(Items listed in a dataset)
Start of Block
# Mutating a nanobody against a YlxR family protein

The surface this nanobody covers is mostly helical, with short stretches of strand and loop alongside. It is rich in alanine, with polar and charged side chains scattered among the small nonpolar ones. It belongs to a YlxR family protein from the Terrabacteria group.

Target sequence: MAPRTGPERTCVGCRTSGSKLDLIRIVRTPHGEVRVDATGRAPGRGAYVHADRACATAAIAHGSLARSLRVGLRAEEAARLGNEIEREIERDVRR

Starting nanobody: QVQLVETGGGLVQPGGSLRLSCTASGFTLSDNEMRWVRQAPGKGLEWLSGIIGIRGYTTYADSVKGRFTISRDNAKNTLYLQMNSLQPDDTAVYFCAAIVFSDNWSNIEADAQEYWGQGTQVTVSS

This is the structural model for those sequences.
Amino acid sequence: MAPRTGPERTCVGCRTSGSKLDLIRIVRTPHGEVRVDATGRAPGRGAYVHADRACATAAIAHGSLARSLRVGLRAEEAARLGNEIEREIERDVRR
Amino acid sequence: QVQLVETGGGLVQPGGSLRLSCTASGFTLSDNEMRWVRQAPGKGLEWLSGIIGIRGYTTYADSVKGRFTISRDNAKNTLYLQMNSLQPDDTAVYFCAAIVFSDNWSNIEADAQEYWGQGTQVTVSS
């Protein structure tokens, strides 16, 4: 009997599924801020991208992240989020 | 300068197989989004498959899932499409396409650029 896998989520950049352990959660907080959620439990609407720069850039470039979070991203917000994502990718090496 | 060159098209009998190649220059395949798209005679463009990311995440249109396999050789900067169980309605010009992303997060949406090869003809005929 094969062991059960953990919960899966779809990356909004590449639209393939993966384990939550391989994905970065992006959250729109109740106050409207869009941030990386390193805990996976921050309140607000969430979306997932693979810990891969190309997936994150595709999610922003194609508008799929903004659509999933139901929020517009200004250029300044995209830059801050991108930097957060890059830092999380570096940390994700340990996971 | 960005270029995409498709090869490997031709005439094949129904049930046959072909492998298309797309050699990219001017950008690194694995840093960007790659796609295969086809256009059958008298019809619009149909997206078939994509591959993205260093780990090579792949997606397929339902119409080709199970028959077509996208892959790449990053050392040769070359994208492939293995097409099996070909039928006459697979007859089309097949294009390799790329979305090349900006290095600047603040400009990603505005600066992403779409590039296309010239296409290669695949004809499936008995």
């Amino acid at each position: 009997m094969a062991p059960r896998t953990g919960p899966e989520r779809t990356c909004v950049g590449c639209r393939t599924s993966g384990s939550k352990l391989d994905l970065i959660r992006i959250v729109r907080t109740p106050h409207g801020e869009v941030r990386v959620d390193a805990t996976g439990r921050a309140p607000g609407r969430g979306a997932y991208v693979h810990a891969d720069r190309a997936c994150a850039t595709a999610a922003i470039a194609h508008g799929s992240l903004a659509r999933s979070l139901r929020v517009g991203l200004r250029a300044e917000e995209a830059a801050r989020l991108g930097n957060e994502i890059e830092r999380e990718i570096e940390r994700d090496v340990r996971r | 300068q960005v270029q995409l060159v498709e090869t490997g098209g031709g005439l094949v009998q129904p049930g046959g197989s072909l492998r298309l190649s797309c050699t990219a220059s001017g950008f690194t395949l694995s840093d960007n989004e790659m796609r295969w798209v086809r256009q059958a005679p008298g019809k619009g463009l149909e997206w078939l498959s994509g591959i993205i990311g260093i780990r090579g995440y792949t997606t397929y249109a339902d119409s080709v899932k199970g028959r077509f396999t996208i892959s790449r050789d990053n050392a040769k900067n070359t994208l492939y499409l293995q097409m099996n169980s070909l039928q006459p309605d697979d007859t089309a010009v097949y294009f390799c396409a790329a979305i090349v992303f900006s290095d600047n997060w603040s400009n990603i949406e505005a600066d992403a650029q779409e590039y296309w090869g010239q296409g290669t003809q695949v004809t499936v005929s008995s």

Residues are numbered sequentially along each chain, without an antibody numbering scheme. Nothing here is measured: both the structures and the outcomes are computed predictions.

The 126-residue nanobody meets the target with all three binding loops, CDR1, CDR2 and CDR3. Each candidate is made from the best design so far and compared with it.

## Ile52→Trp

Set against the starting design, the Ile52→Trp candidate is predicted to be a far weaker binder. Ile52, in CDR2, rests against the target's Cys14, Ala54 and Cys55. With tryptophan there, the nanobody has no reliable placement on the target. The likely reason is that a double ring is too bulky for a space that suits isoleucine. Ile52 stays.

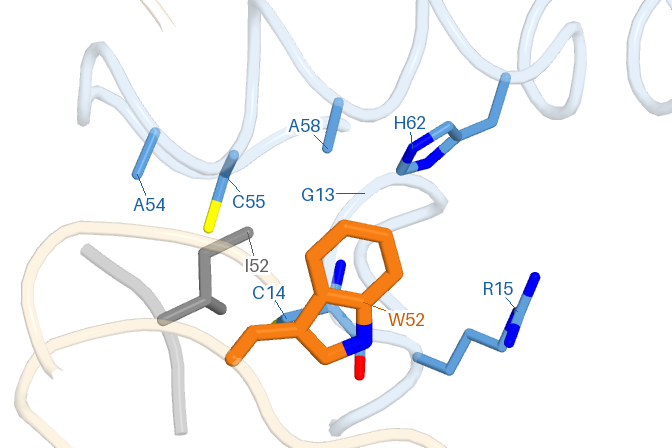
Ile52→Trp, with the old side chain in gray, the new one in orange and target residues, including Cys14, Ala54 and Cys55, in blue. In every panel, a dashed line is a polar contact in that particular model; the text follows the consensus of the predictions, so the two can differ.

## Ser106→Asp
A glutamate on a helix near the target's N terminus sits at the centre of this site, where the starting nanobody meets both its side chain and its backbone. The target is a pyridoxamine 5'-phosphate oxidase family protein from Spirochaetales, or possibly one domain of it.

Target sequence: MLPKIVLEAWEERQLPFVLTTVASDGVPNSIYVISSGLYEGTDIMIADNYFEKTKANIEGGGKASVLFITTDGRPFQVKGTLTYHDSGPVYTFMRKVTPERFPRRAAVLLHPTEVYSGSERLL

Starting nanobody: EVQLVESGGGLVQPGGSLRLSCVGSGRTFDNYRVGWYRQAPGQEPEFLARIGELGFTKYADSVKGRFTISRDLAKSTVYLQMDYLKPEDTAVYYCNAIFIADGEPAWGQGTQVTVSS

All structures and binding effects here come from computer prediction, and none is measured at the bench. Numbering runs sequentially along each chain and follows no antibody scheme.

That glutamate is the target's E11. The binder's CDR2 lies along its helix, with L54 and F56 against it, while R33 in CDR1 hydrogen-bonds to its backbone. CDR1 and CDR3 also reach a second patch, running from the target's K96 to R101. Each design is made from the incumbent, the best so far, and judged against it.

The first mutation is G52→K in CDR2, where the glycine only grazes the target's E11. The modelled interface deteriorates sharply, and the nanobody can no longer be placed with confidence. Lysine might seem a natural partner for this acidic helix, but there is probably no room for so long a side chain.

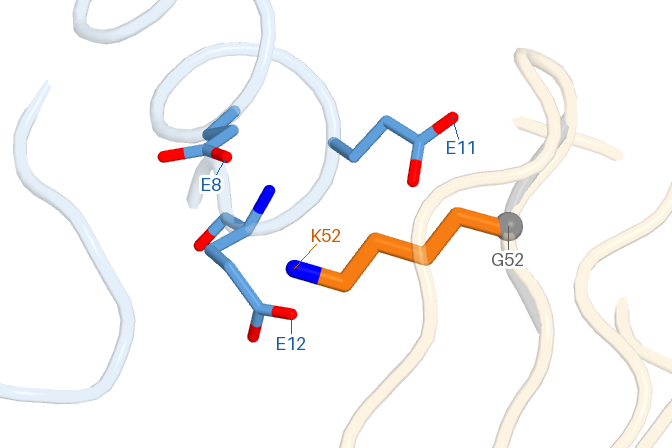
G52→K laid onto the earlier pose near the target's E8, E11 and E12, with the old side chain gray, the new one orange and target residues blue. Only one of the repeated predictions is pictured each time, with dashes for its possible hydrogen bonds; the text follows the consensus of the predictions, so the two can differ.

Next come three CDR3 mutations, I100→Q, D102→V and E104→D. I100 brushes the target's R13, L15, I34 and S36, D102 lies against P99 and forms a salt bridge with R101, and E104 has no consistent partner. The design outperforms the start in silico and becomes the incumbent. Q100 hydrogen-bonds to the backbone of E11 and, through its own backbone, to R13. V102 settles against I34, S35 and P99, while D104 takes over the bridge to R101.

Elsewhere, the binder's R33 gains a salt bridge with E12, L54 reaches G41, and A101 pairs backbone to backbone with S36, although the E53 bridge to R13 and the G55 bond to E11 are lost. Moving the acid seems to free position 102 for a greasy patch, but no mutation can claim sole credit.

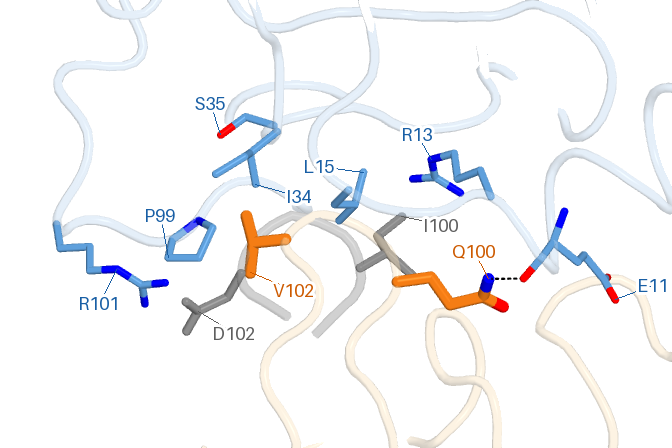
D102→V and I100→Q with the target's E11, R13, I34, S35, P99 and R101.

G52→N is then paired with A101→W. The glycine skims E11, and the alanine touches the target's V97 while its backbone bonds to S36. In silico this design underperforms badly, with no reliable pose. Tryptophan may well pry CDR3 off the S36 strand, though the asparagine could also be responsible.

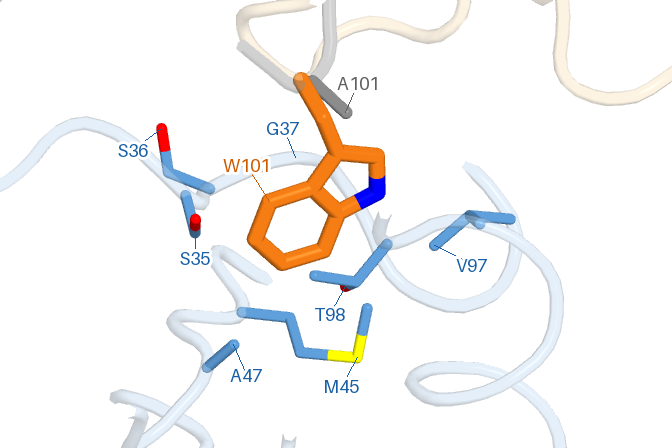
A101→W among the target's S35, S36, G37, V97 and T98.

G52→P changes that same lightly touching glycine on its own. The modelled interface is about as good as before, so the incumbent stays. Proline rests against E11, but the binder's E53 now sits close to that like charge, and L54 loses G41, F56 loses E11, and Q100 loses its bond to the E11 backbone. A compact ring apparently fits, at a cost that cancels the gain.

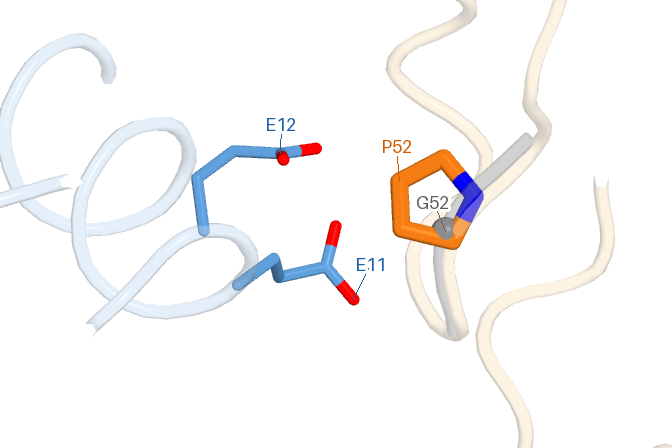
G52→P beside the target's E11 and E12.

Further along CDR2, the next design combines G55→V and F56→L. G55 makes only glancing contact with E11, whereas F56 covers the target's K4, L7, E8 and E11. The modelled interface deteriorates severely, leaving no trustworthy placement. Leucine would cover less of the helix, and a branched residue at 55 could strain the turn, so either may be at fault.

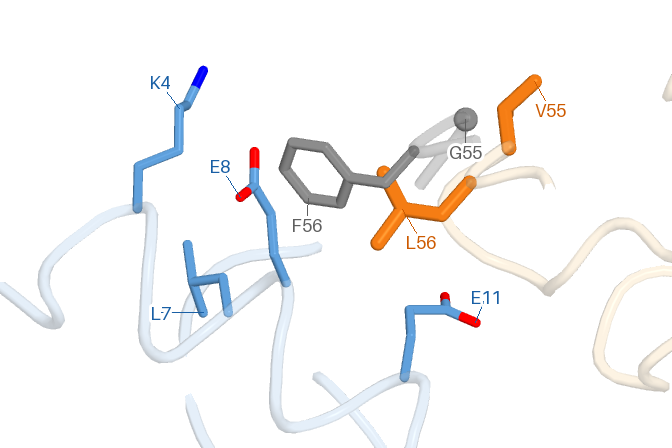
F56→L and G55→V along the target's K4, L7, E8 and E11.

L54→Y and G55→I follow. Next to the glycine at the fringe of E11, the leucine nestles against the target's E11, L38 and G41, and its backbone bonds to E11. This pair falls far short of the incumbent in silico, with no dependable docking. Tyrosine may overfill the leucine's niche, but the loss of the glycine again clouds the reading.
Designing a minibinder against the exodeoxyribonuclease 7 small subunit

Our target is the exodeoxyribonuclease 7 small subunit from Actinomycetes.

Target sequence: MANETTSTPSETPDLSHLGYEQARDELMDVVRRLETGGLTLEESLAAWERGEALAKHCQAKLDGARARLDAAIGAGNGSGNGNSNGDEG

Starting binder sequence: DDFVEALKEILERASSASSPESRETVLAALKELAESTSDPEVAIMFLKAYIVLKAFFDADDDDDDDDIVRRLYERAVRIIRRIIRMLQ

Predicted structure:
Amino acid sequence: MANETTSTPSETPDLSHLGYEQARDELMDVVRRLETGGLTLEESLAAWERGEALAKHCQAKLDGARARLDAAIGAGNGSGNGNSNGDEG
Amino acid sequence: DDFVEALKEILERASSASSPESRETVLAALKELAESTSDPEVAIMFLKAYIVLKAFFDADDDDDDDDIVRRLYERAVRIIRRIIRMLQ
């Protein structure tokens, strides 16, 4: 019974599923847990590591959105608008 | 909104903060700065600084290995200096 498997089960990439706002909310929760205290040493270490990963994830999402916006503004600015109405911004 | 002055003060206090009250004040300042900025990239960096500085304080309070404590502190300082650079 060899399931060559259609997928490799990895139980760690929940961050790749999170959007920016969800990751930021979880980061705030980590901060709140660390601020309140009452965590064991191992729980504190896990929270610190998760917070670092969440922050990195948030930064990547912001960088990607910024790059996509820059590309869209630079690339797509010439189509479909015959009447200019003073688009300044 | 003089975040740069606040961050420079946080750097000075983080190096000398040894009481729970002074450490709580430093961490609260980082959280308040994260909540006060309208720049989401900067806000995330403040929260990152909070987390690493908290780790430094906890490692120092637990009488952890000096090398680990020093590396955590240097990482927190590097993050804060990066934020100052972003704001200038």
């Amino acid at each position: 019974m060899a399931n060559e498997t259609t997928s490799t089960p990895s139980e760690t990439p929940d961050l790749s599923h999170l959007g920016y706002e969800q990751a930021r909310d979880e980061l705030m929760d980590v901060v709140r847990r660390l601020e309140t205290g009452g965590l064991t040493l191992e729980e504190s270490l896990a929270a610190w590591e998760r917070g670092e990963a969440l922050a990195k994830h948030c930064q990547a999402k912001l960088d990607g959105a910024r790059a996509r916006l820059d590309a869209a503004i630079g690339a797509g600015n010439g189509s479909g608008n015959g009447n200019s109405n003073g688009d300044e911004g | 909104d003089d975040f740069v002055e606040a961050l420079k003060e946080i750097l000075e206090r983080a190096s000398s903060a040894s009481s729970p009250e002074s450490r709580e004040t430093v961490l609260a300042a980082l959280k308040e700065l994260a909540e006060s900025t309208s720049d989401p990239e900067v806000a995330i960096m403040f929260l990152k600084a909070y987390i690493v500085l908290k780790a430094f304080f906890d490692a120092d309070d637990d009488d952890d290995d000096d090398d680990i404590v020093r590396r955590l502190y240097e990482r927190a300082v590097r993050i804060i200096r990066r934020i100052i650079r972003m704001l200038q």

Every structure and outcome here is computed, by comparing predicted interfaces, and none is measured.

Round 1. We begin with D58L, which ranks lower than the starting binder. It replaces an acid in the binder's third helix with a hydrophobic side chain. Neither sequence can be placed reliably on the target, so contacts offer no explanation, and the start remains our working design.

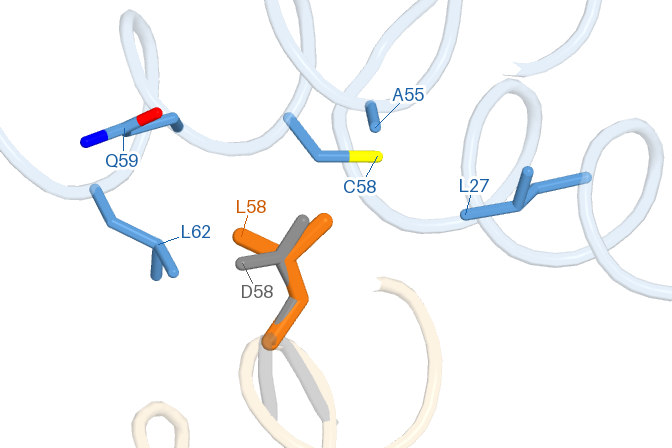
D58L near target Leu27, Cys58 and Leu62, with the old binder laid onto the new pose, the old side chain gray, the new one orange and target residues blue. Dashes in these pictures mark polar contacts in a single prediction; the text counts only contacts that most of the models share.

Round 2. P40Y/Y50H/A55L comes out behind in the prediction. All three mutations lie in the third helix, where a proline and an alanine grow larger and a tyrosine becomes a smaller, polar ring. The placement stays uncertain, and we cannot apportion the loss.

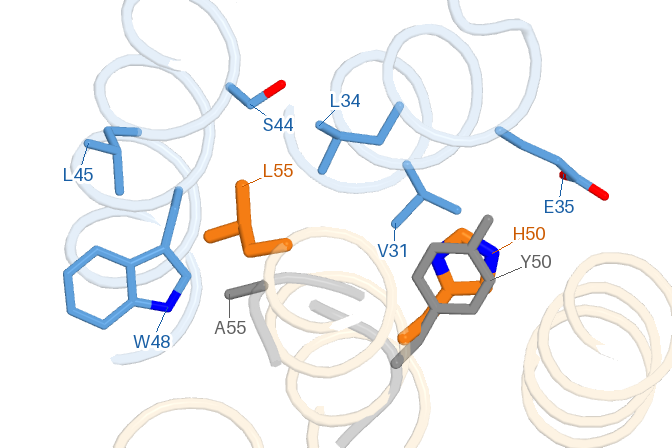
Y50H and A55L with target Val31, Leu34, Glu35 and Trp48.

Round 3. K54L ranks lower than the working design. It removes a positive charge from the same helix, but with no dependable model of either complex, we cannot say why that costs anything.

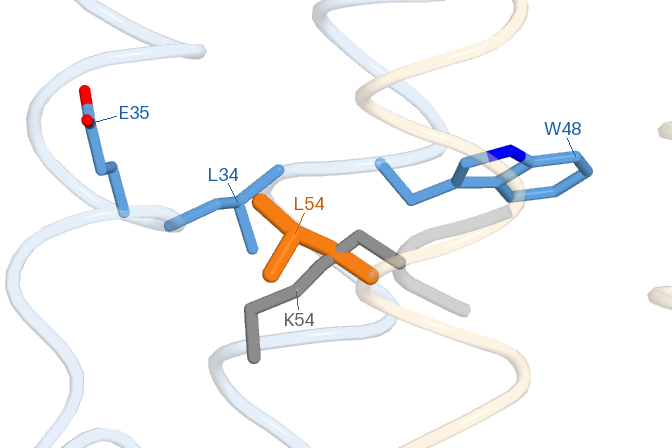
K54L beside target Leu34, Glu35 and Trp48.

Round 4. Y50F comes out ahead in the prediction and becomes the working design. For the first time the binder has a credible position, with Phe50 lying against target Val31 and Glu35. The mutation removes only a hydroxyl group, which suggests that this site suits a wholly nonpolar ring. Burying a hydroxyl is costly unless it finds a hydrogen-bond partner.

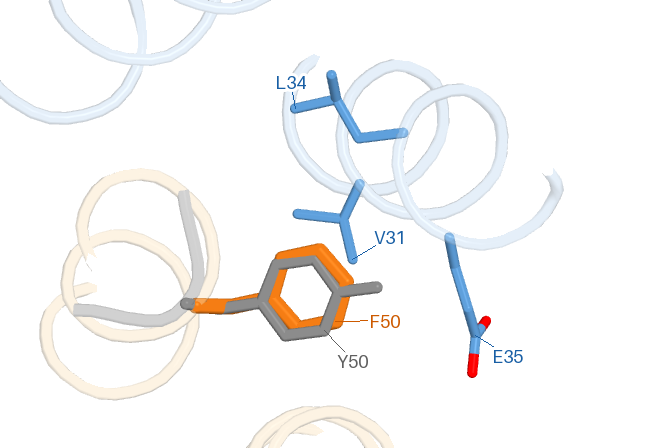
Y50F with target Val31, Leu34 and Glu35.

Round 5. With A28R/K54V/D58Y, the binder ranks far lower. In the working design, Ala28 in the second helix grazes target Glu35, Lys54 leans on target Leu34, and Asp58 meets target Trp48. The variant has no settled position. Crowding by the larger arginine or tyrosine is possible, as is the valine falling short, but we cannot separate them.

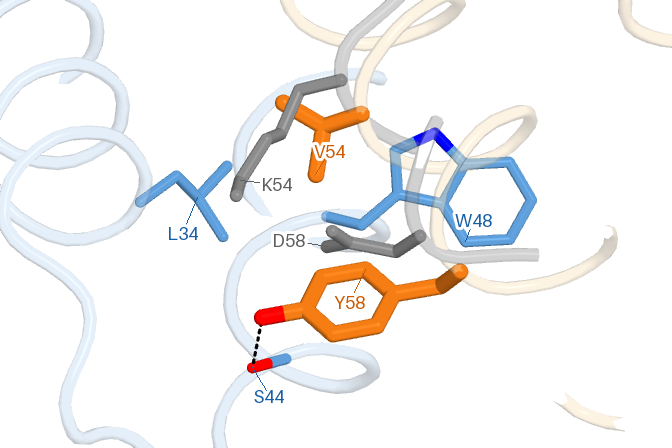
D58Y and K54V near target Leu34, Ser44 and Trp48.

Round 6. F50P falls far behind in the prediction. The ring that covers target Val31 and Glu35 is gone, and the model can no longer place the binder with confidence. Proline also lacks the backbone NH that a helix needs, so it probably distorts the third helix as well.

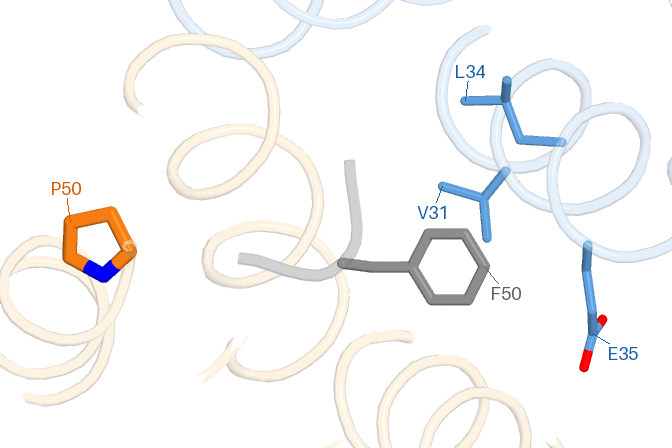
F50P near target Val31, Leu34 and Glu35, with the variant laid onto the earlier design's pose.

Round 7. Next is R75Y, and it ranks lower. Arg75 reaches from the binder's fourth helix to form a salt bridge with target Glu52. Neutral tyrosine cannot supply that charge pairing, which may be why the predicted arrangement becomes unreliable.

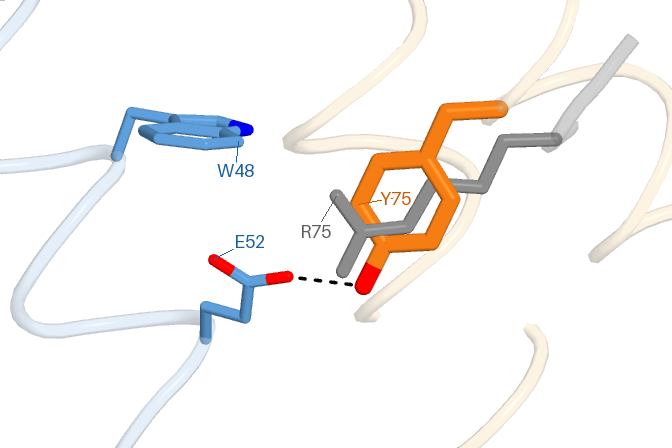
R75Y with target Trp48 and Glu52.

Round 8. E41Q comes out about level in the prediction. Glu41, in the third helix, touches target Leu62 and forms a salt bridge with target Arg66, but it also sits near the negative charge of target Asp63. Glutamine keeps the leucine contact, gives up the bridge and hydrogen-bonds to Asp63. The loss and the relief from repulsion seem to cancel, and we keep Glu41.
End of Block
What belongs in the answer is each line above from the line with "The first mutation" to the line with "Next come three", inclusive, reproduced exactly and free of pictures.

The first mutation is G52→K in CDR2, where the glycine only grazes the target's E11. The modelled interface deteriorates sharply, and the nanobody can no longer be placed with confidence. Lysine might seem a natural partner for this acidic helix, but there is probably no room for so long a side chain.

G52→K laid onto the earlier pose near the target's E8, E11 and E12, with the old side chain gray, the new one orange and target residues blue. Only one of the repeated predictions is pictured each time, with dashes for its possible hydrogen bonds; the text follows the consensus of the predictions, so the two can differ.

Next come three CDR3 mutations, I100→Q, D102→V and E104→D. I100 brushes the target's R13, L15, I34 and S36, D102 lies against P99 and forms a salt bridge with R101, and E104 has no consistent partner. The design outperforms the start in silico and becomes the incumbent. Q100 hydrogen-bonds to the backbone of E11 and, through its own backbone, to R13. V102 settles against I34, S35 and P99, while D104 takes over the bridge to R101.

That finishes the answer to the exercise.